Common core will create the biggest change for California since it adopted state standards in 1997. In all likelihood, the state will have to create new assessments, buy new textbooks and retrain teachers.
Whether this will be worth the huge expense and effort is not yet clear. In coming days, state officials and teachers will be comparing standards by grade to see how closely they match up. After a decade, it was time to update and clarify California standards, and this would have been difficult to do so without reigniting math and reading wars of the ‘90s. Common core could help achieve this.
But while common core will add rigor in many states, it may not do so here, particularly in math. The state must adopt common core in its entirety, although the state can add 15 percent – or more (who’s measuring?) — of its own standards. The evaluation by the California State University and University of California systems will be important, since the final standards should line up with their freshman requirements.
Common core’s challenge has been to prepare students for both the workplace and college. There’s no research saying needs of the two are the same.

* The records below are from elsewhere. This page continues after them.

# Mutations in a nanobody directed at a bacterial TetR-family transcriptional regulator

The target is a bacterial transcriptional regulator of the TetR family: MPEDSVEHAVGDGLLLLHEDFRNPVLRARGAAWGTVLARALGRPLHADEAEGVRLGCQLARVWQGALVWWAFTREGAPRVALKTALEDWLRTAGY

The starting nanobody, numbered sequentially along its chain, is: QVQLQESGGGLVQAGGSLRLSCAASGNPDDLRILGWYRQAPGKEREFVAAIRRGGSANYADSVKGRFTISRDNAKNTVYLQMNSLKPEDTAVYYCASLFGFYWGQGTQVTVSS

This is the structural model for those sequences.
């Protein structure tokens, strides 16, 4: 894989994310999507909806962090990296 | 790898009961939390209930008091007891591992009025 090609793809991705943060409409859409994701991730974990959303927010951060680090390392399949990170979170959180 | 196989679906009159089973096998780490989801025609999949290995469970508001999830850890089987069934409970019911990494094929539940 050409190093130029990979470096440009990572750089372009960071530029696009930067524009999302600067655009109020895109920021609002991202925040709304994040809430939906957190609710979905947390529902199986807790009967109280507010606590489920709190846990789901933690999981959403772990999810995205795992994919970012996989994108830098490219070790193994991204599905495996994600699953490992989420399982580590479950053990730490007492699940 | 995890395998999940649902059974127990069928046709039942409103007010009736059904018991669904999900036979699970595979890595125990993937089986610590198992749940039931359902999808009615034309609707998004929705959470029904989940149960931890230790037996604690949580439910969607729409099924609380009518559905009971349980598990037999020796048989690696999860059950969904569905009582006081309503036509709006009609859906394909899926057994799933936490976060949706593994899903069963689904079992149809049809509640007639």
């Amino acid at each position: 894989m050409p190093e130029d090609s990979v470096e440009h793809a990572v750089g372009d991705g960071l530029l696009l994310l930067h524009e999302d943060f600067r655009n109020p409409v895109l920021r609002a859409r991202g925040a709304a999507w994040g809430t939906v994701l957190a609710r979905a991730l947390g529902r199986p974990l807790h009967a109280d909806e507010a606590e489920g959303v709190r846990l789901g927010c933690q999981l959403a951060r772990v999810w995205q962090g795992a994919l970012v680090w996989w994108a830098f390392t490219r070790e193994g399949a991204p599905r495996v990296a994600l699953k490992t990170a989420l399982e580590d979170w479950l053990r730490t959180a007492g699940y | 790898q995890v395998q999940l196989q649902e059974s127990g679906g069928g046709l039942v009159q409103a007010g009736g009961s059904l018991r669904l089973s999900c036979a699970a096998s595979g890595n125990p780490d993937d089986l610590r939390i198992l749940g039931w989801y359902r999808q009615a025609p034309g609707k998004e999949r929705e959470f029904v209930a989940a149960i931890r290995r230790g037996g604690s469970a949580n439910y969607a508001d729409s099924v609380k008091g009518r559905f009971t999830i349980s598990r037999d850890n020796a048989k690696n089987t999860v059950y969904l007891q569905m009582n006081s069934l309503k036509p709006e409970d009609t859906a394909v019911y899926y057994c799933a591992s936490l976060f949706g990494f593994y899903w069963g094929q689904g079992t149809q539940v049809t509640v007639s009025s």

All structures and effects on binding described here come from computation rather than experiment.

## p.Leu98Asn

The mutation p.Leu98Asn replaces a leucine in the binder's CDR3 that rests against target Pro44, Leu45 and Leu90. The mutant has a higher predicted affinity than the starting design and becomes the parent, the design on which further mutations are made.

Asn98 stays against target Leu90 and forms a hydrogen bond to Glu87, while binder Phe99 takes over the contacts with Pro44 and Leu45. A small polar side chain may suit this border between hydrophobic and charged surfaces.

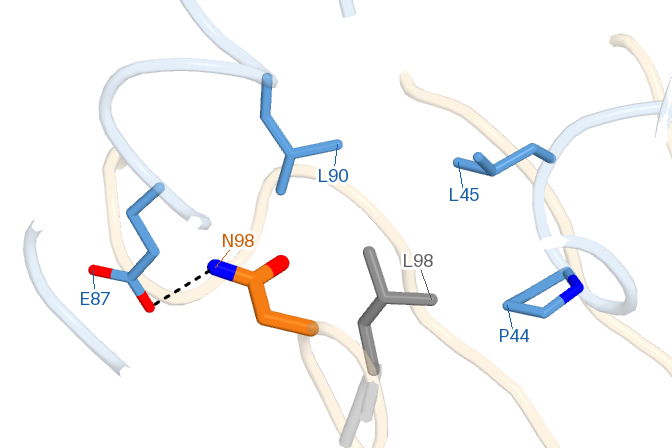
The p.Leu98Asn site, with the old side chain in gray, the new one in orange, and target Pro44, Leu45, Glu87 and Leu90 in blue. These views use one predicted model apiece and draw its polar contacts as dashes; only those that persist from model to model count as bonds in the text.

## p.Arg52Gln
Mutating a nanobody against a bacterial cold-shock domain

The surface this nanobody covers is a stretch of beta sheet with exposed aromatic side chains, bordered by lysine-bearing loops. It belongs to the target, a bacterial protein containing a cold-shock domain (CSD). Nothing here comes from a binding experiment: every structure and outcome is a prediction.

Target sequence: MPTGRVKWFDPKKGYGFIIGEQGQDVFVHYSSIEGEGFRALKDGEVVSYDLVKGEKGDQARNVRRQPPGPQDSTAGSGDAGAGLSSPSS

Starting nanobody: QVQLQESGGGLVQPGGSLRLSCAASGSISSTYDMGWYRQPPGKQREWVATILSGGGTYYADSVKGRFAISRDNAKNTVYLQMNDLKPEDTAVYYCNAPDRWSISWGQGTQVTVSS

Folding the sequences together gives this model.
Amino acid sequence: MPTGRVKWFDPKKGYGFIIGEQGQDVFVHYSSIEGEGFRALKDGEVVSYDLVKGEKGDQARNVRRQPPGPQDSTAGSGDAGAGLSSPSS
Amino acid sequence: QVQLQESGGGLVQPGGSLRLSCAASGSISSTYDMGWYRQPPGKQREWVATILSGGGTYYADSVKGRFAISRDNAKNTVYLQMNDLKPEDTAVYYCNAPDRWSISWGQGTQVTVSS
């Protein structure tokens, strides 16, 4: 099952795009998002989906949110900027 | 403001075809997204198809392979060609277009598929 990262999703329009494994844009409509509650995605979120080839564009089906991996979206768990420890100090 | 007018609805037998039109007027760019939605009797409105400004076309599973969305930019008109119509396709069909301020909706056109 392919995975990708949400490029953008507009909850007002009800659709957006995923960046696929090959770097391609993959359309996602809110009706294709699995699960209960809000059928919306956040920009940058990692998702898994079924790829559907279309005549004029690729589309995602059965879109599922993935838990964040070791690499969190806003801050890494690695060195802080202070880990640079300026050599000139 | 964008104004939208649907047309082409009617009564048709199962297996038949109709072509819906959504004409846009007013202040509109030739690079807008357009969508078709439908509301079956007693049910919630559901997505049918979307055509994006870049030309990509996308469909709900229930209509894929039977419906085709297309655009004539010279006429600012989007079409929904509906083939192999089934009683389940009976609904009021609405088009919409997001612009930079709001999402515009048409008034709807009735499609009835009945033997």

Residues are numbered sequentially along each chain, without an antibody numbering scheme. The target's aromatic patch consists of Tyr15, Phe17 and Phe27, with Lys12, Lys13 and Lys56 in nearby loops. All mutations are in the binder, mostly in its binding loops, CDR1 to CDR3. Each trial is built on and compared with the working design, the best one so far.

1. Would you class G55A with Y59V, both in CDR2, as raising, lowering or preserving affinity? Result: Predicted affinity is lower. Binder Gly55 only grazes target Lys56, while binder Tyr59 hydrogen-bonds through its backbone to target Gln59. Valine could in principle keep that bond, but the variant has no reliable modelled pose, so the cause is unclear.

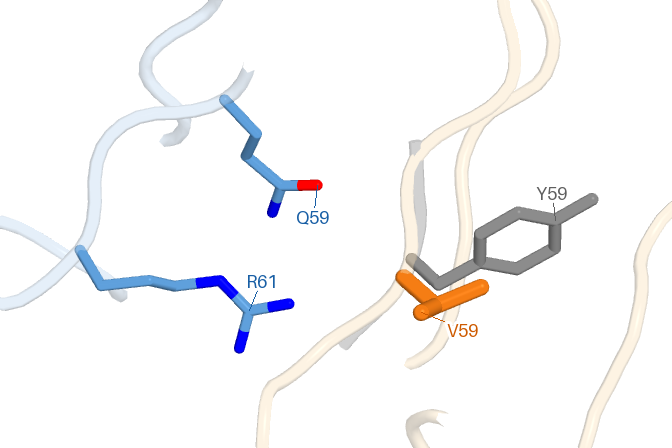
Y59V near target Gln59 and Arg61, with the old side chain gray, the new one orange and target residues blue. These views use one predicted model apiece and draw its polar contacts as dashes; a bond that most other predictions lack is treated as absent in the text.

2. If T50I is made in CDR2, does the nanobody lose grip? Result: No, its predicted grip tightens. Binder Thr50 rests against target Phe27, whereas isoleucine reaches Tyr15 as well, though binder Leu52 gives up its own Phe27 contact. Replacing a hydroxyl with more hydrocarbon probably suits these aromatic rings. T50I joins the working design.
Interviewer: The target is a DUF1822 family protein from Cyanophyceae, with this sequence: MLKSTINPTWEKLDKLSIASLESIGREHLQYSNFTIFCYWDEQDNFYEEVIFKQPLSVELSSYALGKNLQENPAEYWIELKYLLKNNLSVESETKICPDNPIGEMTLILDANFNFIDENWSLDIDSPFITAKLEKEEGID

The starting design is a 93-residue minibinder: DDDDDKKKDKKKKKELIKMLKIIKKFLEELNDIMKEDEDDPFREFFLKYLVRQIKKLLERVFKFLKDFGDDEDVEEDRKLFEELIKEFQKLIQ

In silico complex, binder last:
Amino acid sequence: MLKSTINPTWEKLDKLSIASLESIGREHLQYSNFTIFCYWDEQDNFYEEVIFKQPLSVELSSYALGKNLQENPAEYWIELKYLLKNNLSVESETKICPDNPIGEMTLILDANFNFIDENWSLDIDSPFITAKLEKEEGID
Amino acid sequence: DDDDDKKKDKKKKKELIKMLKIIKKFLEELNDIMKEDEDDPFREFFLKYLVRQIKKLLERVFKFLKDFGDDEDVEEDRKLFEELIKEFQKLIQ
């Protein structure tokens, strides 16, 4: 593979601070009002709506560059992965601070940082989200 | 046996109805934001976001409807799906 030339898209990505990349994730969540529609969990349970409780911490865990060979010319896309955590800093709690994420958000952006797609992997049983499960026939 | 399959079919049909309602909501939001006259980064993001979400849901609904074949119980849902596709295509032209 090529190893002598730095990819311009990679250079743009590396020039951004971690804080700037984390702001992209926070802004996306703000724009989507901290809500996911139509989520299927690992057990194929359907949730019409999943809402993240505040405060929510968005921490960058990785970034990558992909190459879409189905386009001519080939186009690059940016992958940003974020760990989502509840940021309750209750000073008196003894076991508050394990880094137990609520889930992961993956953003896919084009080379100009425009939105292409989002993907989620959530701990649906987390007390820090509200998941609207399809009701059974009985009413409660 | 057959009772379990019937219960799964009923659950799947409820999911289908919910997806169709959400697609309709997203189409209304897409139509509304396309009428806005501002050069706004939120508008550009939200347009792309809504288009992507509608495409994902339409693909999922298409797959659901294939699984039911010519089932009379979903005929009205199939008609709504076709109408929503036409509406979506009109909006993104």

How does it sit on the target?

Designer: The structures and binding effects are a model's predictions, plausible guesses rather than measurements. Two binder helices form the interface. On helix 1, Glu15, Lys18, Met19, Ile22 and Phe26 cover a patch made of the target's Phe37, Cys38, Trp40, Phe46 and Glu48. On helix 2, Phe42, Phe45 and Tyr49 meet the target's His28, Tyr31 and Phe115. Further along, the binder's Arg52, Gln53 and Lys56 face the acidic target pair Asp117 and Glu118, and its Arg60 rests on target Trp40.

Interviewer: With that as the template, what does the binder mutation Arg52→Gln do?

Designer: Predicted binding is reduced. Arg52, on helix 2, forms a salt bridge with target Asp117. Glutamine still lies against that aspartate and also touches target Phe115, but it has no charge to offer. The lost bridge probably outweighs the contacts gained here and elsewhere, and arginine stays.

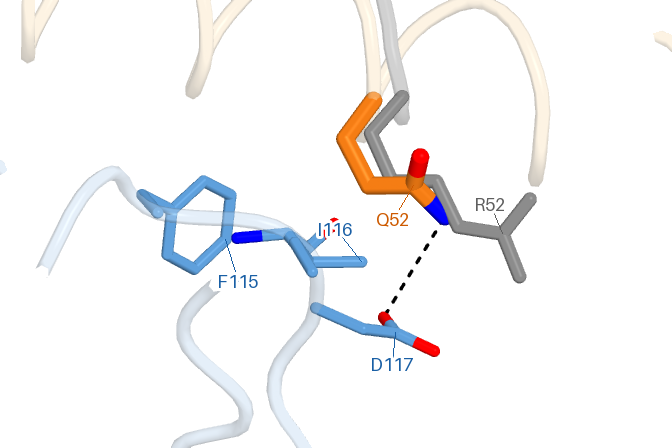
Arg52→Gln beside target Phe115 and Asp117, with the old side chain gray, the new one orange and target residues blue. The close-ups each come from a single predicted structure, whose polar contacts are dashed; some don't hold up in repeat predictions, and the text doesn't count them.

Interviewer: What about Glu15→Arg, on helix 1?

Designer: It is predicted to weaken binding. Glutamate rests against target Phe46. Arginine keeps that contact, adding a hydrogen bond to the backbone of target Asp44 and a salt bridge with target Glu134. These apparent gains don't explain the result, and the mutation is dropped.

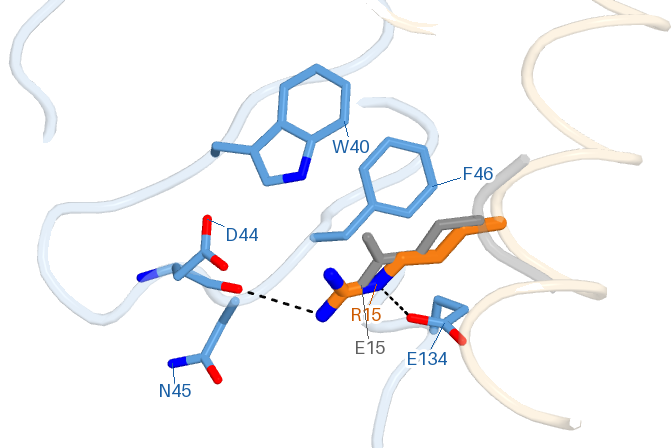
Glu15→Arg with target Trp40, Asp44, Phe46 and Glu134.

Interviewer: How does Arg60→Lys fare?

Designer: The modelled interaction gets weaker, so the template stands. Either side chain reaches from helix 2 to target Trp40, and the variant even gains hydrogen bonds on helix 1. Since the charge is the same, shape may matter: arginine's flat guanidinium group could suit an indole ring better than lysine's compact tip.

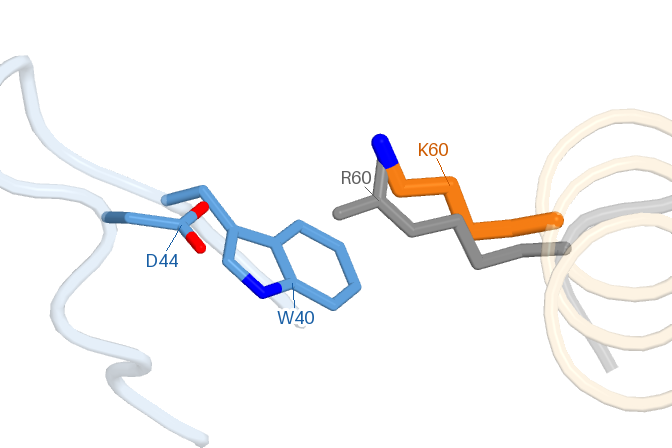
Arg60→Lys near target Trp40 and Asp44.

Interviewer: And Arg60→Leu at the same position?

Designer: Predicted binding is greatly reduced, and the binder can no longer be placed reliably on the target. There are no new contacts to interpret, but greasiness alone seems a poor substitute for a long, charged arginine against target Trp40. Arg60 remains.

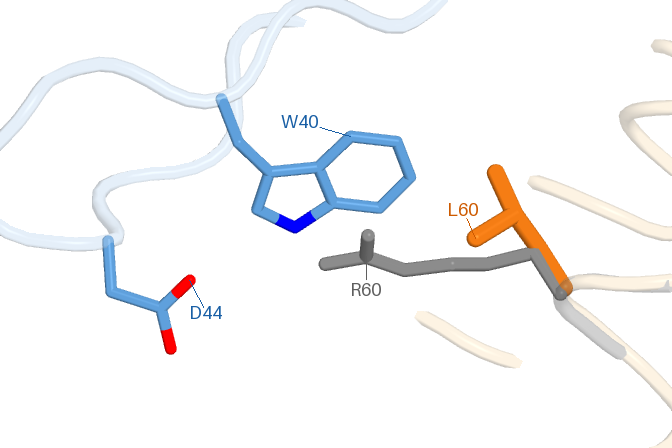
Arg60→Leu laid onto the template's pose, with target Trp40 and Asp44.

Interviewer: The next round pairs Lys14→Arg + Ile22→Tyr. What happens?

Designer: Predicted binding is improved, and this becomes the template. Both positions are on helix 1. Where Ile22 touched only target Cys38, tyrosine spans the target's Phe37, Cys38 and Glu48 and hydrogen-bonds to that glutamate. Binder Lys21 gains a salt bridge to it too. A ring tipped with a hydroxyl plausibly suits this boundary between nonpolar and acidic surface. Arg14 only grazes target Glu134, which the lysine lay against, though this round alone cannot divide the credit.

Core Knowledge, a national non-profit that campaigns for literature- and content-rich reading curriculums, praised the draft standards’ inclusion of suggested texts – poems, novels, and works of non-fiction – for every grade (Thoreau’s Walden Pond in the 11th grade, or example). But Gary Hoachlander, president of ConnectEd, which advocates career and technical education programs in California, expressed disappointment over the lack of connection between standards and marketplace skills.
Even backers of common core have criticized the compressed time frame for adoption. Organizers are accepting comments on the draft standards only until April 2 – less than a month. And major changes at this point aren’t likely.
The legislation adopting common core also established a curriculum review committee, which can recommend augmenting common core. Half of its members will be teachers.
It also could recommend adopting common core as a pilot program; that might be the best idea.






John,
I have looked at the common core standards and I suggest we approach the analysis from “What would the United States look like if these standards actually were implemented?”
Few college graduate baby boomers today can demonstrate competence in the range of pages 43 to 62 of the proposed high school mathematics standards found at http://www.corestandards.org/ I cast that question to target COLLEGE GRADUATE boomers, not simply high school graduate boomers.
Imagine what this country will be like when almost all adults will have studied quadratic equations and we no longer have a country clogged with opinion leaders who dismiss their own need to be competent in math – compared to international standards.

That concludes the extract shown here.